Zoals zovelen boog Pimenov het hoofd voor de staat om zijn kunst te kunnen blijven maken en niet verstoten te worden uit zijn vakkring of te eindigen in de goelag. Het nieuwe Moskou toont een zelfbewuste samenleving die pronkt met haar voorspoed. Met grove, vastberaden penseelstreken in gloedvolle kleuren bewijst het doek eer aan Stalins Utopia. Tegelijk heeft het ook iets onheilspellends – alsof Pimenov heimelijk wil uitdrukken wat er intussen werkelijk gaande is.

Joeri Pimenov schilderde zijn doek in 1937. In dat jaar, lees ik in Krielaars’ boek, betaalden de Sovjetburgers een enorme prijs voor de schepping van de heilstaat. 1,7 miljoen van hen werden gearresteerd, 350.000 werden naar de goelags verbannen en 800.000 werden met een nekschot omgebracht. Het was het bloedigste jaar van een periode die de wereld later de Grote Terreur (1934-1939) is gaan noemen.

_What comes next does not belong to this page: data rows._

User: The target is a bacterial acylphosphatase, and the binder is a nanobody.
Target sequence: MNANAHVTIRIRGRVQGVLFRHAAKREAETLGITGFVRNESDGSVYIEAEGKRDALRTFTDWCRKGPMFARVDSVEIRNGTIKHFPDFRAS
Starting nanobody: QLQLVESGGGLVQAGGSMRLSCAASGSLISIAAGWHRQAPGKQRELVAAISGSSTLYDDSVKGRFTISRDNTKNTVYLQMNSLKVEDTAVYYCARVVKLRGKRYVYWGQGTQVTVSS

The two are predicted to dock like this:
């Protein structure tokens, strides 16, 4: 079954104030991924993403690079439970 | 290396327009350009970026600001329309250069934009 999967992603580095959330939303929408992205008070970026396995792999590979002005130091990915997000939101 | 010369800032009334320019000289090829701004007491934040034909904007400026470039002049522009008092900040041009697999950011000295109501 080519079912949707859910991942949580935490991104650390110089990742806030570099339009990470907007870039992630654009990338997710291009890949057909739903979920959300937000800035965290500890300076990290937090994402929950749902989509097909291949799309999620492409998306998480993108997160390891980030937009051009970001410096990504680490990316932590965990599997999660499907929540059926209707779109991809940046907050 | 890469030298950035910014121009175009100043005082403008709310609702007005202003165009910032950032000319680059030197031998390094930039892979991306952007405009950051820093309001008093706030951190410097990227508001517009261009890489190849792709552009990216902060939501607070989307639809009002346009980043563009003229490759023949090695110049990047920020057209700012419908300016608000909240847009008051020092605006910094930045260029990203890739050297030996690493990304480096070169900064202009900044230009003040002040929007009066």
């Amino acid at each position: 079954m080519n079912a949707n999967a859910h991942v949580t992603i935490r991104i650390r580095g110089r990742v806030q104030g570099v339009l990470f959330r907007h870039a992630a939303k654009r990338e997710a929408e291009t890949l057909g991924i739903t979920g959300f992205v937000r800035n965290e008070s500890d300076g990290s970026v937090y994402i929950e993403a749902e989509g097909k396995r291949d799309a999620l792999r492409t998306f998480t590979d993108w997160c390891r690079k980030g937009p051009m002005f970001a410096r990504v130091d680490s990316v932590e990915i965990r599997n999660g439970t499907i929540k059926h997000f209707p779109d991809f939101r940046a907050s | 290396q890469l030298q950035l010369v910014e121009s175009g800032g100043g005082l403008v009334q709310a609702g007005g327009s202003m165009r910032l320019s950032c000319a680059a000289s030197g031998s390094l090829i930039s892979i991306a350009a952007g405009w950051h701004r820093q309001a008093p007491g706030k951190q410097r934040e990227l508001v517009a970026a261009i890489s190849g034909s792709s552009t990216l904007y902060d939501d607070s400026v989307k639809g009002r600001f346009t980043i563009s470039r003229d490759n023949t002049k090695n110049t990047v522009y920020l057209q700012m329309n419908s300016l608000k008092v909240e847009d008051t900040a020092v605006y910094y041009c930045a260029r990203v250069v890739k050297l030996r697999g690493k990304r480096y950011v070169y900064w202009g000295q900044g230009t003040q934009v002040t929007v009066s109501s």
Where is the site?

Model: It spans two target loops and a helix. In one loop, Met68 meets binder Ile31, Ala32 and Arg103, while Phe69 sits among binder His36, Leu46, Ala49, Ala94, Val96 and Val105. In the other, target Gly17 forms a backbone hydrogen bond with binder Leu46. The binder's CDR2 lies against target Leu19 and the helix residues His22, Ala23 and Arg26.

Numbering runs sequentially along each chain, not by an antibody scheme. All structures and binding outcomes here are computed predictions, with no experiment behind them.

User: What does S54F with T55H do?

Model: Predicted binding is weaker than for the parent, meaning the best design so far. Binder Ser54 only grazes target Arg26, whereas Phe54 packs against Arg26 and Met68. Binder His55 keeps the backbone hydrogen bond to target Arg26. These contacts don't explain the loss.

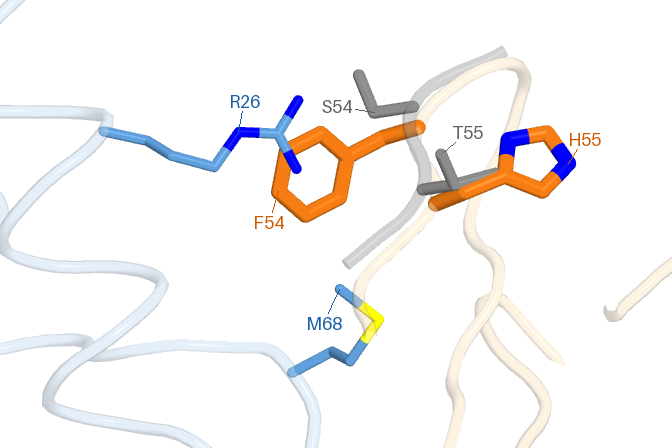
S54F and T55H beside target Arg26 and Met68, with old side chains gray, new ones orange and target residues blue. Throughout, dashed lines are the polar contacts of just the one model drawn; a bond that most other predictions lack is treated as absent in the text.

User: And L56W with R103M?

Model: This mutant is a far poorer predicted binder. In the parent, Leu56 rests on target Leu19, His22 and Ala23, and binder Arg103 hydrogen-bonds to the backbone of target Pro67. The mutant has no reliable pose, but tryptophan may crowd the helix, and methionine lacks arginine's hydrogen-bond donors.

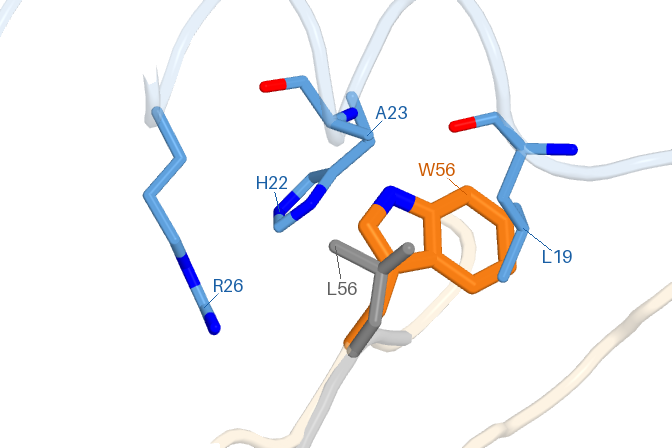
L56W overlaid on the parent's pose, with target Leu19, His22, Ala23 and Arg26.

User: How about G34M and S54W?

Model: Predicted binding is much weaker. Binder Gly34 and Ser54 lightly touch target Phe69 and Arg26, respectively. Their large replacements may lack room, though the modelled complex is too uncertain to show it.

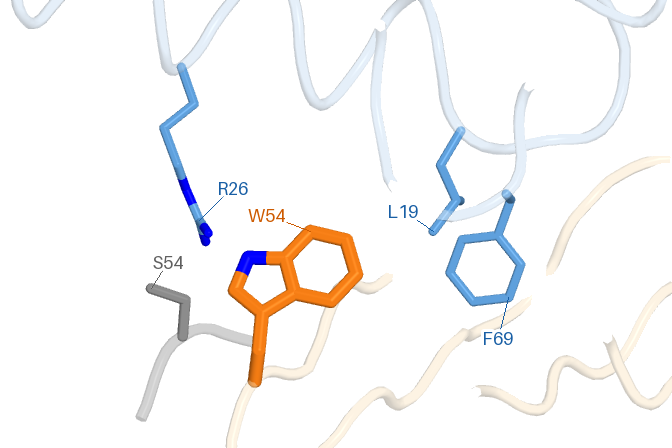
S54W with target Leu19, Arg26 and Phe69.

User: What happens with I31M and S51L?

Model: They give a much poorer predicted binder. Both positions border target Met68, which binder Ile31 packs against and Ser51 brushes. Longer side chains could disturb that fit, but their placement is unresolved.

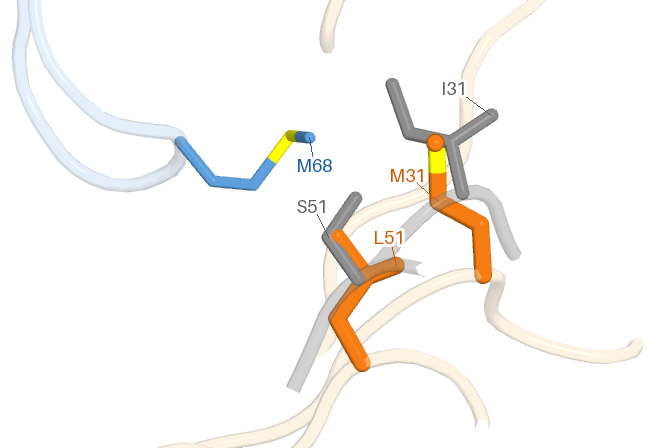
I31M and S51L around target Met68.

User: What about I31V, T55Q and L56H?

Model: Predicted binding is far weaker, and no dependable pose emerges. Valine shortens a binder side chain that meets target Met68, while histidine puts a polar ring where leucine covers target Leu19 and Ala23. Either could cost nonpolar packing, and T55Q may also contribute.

Van het oorspronkelijke enthousiasme voor het ideaal van een socialistische samenleving was bij de Sovjetburgers in 1937 weinig meer over. Hadden zij aanvankelijk geloofd in de belofte van gelijkheid en vrijheid, hun vertrouwen daarop was nu omgeslagen in desillusie en angst. Gelijkheid bestond niet. Er was een nieuwe elite ontstaan binnen de Communistische Partij. Alleen als je deel uitmaakte van die elite had je het goed. En ook van vrijheid was geen sprake. Je diende volledig toegewijd te zijn aan de ideeën van de leider van de Sovjetstaat. Wie iets deed wat het gezag niet beviel, werd gezien als een vijand en kon rekenen op het strafkamp of erger.

Stalin gedroeg zich naarmate zijn bewind voortduurde in toenemende mate paranoïde. Hij zag overal tegenstrevers die weggezuiverd moesten worden. De massale arrestaties, verbanningen, executies en het verraad dat daarbij hoorde tussen collega’s, vrienden en familieleden – vaak uit wanhoop om zelf aan het noodlot te kunnen ontsnappen – gingen aan niemand voorbij. Elke familie kende haar slachtoffers.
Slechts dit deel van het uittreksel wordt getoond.